▶ _Work to complete_:
Somewhere below is a line with "On the first" and, later, a line with "# Side-chain swaps"; repeat those two lines and all the lines between them, exactly as they are.
======== Stored data ========
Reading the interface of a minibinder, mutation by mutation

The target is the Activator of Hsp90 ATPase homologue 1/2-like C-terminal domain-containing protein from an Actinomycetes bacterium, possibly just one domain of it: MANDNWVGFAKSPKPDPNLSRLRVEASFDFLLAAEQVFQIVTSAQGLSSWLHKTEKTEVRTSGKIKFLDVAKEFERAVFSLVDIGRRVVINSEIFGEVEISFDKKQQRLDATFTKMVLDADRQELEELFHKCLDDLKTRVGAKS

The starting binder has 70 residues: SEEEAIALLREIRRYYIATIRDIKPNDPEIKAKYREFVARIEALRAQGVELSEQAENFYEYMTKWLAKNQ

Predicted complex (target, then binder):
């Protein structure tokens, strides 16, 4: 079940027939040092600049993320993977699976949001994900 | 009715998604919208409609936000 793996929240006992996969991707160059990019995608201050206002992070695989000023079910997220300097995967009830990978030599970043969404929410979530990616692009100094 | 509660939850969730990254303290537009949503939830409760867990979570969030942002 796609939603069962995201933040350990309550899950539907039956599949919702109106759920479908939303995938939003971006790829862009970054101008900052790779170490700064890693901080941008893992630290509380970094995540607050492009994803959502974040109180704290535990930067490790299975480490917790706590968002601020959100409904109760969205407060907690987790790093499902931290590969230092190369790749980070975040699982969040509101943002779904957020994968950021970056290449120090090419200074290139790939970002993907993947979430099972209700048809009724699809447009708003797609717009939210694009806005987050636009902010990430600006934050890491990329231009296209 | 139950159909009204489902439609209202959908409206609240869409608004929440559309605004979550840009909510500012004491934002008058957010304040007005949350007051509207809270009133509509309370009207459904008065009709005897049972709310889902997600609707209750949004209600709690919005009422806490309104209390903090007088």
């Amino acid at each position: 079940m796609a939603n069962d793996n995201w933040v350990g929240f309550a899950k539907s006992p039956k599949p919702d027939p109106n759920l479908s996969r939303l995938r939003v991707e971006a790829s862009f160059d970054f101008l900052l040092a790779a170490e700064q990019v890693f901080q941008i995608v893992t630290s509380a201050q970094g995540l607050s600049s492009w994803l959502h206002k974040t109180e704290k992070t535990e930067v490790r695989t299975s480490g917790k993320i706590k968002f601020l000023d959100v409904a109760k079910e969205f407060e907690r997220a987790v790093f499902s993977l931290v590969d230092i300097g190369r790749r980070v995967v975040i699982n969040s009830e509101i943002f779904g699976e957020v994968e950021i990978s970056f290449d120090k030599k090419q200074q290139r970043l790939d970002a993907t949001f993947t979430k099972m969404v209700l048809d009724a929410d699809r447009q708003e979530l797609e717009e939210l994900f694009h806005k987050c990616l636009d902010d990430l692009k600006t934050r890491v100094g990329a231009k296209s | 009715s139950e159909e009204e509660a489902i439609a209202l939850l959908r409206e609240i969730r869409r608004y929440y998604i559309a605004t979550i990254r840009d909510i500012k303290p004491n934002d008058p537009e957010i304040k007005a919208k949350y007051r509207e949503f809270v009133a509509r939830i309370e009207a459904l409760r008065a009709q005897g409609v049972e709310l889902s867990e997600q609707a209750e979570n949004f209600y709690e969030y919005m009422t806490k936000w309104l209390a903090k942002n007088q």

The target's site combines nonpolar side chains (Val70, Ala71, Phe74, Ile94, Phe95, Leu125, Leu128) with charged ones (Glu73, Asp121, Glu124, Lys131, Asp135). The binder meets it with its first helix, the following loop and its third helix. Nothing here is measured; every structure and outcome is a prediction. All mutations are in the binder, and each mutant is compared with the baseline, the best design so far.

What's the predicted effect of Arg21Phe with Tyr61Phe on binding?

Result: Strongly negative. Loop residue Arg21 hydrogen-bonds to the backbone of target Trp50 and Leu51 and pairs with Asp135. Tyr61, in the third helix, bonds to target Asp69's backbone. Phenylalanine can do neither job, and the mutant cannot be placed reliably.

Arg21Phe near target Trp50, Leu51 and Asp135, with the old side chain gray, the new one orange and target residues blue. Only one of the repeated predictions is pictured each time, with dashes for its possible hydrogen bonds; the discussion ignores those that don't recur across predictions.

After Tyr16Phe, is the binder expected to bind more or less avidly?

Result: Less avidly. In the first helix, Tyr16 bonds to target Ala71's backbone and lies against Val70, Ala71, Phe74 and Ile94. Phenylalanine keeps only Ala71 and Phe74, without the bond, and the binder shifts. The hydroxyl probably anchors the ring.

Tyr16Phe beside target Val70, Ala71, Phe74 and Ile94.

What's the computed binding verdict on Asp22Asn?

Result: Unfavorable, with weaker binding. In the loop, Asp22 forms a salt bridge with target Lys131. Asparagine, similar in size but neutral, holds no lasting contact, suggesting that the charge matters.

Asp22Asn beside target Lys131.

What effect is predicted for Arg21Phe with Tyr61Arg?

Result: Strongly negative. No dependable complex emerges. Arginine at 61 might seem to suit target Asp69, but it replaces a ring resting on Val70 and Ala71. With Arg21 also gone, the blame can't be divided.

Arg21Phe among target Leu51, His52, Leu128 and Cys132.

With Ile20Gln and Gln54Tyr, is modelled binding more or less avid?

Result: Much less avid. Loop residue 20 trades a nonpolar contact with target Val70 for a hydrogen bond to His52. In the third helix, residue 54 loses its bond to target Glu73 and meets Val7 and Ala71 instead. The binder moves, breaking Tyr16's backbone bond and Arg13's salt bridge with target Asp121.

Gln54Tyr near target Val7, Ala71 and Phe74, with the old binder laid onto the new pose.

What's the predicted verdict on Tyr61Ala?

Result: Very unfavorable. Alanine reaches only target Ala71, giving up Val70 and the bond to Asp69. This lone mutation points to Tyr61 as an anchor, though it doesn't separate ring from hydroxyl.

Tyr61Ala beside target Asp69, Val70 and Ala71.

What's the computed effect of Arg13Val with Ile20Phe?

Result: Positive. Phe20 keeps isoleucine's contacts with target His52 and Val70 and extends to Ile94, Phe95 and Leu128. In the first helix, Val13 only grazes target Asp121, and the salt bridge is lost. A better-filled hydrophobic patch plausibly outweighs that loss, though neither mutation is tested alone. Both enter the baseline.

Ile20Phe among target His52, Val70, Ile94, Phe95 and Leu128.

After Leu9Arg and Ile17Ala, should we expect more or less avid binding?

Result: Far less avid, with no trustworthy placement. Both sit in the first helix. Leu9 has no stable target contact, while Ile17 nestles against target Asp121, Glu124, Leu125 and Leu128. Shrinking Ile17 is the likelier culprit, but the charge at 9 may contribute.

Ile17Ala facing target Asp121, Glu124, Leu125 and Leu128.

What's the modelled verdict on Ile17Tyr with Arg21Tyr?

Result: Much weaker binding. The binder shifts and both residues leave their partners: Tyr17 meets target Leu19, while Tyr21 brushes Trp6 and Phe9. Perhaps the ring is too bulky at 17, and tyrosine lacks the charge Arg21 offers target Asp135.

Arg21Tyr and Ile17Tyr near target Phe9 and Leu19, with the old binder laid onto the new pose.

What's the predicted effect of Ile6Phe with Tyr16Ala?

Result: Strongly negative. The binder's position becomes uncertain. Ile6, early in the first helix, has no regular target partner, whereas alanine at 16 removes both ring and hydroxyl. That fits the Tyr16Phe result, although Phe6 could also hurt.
========
======== Stored data ========
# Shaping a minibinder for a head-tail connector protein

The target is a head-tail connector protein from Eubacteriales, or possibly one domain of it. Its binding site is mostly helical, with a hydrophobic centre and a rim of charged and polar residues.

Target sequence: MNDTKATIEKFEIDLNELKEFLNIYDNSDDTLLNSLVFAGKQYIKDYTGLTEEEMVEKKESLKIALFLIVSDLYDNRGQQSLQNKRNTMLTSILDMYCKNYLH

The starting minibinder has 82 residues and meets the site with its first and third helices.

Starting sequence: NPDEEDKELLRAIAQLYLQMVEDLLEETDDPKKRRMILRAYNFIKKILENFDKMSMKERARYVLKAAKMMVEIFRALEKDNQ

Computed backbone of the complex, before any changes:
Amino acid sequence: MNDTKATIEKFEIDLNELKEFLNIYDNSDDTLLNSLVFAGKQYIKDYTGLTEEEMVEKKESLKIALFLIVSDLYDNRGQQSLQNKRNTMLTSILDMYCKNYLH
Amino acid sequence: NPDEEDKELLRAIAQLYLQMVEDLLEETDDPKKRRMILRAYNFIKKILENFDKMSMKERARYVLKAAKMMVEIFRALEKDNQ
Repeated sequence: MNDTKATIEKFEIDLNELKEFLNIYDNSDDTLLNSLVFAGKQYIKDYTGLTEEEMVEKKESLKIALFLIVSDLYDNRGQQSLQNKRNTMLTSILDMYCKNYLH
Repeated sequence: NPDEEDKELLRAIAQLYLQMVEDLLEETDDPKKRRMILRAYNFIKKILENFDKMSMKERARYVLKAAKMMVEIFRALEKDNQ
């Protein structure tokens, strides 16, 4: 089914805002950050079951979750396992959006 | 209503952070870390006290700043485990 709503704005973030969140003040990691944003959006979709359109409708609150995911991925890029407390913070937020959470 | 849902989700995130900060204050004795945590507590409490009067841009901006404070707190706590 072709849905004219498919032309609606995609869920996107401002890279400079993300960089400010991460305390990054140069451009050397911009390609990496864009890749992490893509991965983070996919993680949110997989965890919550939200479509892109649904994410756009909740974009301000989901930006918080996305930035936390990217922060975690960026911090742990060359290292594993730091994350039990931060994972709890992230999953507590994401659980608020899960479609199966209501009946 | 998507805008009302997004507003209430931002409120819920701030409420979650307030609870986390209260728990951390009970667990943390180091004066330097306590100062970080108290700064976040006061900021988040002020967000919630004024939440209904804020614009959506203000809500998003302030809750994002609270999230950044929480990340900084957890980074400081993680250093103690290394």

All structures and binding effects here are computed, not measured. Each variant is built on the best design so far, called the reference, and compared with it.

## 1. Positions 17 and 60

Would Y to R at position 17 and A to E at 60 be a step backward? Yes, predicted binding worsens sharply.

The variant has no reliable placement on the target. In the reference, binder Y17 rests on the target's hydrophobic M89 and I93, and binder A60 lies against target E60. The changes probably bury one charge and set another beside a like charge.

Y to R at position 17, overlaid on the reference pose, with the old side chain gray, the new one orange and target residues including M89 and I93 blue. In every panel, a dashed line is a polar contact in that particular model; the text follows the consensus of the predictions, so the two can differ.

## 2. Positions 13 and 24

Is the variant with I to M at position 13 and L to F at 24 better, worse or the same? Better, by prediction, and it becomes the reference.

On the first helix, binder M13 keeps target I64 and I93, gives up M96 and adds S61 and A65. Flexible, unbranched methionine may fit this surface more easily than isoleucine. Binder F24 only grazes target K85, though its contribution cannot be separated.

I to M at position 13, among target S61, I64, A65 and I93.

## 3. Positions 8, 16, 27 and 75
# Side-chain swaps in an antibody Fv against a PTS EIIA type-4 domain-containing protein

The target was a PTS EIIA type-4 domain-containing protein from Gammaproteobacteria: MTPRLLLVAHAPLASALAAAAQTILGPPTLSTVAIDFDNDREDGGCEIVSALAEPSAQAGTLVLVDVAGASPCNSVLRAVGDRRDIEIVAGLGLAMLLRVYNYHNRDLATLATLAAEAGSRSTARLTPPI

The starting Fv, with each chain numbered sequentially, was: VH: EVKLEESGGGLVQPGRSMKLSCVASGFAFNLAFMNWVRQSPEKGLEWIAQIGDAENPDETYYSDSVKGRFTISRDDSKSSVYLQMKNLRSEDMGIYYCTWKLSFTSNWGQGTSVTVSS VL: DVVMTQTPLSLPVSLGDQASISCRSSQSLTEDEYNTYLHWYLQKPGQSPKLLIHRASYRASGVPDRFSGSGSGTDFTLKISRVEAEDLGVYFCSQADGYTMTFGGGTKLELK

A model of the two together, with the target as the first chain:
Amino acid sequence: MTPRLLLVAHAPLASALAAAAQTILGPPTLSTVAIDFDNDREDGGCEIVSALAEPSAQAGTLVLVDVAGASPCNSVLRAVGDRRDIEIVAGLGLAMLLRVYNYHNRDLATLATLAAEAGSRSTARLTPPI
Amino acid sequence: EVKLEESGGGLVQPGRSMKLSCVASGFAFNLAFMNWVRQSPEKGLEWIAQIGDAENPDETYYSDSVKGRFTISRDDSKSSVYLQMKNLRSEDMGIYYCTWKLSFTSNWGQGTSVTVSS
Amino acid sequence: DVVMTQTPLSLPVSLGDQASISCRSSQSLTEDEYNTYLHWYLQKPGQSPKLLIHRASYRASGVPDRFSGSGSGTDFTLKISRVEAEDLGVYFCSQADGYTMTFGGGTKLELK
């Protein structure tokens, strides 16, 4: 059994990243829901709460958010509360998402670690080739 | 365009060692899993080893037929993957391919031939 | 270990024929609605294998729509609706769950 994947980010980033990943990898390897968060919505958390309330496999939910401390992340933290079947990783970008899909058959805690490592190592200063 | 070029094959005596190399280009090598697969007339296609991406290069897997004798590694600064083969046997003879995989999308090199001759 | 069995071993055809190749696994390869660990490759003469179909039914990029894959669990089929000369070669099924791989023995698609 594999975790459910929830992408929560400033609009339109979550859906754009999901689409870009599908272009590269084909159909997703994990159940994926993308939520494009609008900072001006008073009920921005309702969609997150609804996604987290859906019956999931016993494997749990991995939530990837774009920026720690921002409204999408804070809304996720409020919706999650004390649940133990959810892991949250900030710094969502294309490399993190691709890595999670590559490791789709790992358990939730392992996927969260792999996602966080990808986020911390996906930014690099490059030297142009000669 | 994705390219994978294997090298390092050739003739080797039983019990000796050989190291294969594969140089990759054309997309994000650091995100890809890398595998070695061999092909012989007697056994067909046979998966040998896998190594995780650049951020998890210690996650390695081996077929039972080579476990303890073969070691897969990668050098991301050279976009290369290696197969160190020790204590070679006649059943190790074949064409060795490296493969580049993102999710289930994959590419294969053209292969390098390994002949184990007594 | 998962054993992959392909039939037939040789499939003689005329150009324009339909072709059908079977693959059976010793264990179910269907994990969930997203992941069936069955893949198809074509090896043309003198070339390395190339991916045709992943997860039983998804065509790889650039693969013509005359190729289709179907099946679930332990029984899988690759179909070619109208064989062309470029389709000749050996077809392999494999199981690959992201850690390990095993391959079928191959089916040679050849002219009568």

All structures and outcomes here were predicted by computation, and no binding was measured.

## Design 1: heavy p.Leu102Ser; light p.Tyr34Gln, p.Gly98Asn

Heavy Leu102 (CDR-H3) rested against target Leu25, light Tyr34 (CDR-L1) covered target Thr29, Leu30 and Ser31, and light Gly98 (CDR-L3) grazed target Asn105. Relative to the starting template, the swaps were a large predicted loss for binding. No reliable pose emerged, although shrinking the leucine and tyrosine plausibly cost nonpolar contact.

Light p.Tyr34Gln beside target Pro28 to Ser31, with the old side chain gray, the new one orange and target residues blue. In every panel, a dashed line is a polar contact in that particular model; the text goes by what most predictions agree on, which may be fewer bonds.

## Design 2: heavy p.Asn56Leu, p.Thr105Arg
========
▶ _Completed task_:
On the first helix, binder M13 keeps target I64 and I93, gives up M96 and adds S61 and A65. Flexible, unbranched methionine may fit this surface more easily than isoleucine. Binder F24 only grazes target K85, though its contribution cannot be separated.

I to M at position 13, among target S61, I64, A65 and I93.

## 3. Positions 8, 16, 27 and 75
# Side-chain swaps in an antibody Fv against a PTS EIIA type-4 domain-containing protein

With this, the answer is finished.